* **Requirement**: The lines from the one containing "R56H with target" to the end of the entries, both included, are what you need to transcribe exactly, without pictures and without anything else.

* **Study material**:
◇ ◇ ◇ ◇

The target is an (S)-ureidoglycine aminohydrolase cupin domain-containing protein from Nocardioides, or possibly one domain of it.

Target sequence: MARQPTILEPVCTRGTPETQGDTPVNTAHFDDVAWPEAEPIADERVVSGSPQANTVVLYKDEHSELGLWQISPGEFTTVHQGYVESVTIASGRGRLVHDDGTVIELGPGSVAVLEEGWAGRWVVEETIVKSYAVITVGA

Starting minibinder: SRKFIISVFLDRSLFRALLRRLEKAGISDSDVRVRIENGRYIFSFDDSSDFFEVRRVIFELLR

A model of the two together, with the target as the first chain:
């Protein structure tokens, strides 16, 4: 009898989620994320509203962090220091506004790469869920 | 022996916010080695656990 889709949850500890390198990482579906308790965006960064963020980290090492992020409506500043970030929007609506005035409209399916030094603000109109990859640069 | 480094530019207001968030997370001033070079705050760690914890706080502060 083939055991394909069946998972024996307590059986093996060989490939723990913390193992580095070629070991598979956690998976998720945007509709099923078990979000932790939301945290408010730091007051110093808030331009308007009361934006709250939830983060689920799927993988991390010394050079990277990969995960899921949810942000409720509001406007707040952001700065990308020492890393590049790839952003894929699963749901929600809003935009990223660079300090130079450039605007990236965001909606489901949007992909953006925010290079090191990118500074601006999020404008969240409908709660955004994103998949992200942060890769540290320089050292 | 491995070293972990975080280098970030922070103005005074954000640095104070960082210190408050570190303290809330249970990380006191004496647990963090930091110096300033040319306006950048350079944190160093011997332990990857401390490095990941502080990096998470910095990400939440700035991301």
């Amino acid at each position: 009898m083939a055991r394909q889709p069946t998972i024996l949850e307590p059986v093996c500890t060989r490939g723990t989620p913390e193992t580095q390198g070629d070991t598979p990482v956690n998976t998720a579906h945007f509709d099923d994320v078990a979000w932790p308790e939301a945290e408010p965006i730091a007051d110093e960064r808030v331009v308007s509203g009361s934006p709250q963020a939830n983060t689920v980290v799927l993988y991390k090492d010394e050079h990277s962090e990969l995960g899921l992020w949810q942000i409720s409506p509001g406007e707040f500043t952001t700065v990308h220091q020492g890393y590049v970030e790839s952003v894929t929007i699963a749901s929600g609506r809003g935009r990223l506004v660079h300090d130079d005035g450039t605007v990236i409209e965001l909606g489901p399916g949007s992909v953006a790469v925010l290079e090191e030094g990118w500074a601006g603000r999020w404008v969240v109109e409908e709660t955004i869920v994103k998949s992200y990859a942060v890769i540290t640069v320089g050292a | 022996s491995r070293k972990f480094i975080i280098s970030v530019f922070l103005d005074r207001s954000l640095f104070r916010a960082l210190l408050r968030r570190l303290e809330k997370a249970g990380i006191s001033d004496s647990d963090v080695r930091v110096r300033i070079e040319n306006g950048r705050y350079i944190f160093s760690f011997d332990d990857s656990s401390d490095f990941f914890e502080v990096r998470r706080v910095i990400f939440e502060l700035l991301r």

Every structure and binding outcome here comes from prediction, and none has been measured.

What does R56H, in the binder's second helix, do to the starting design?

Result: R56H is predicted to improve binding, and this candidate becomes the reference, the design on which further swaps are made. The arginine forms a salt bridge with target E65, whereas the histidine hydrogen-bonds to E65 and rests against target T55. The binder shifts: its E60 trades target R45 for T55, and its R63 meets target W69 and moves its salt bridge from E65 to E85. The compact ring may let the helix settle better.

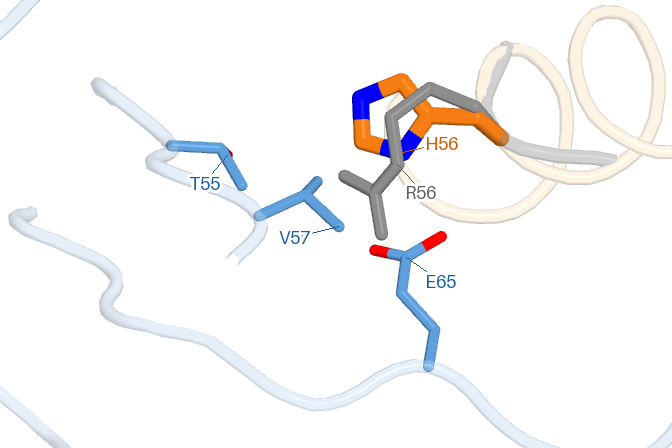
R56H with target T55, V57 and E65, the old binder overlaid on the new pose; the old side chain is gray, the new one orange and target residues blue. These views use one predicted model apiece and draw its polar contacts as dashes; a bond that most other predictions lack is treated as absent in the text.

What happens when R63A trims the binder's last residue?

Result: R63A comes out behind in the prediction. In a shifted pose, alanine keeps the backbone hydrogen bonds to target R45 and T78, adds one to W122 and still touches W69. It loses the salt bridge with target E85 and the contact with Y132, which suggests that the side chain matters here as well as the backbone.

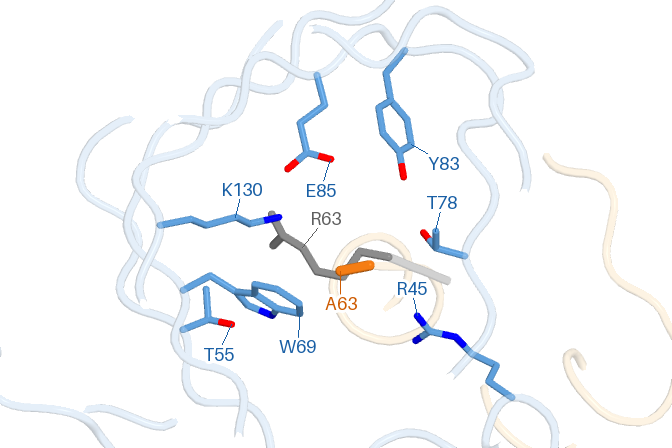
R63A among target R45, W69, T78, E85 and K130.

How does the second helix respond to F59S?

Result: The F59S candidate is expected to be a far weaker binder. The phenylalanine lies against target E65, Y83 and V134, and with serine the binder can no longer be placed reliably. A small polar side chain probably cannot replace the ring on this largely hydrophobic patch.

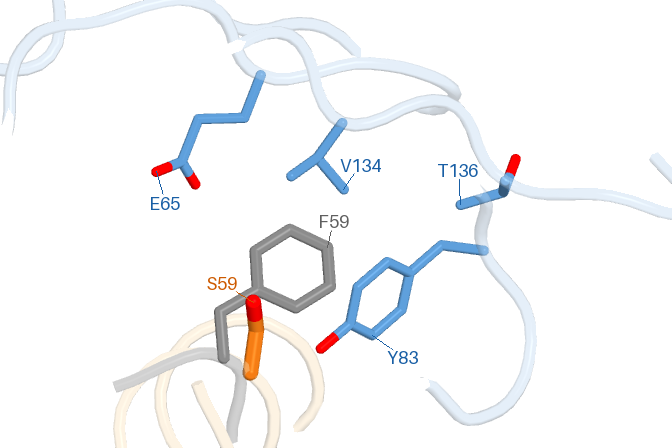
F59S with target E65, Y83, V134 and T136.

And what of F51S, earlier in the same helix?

◇ ◇ ◇ ◇

* **Solution to the exercise**:
R56H with target T55, V57 and E65, the old binder overlaid on the new pose; the old side chain is gray, the new one orange and target residues blue. These views use one predicted model apiece and draw its polar contacts as dashes; a bond that most other predictions lack is treated as absent in the text.

What happens when R63A trims the binder's last residue?

Result: R63A comes out behind in the prediction. In a shifted pose, alanine keeps the backbone hydrogen bonds to target R45 and T78, adds one to W122 and still touches W69. It loses the salt bridge with target E85 and the contact with Y132, which suggests that the side chain matters here as well as the backbone.

R63A among target R45, W69, T78, E85 and K130.

How does the second helix respond to F59S?

Result: The F59S candidate is expected to be a far weaker binder. The phenylalanine lies against target E65, Y83 and V134, and with serine the binder can no longer be placed reliably. A small polar side chain probably cannot replace the ring on this largely hydrophobic patch.

F59S with target E65, Y83, V134 and T136.

And what of F51S, earlier in the same helix?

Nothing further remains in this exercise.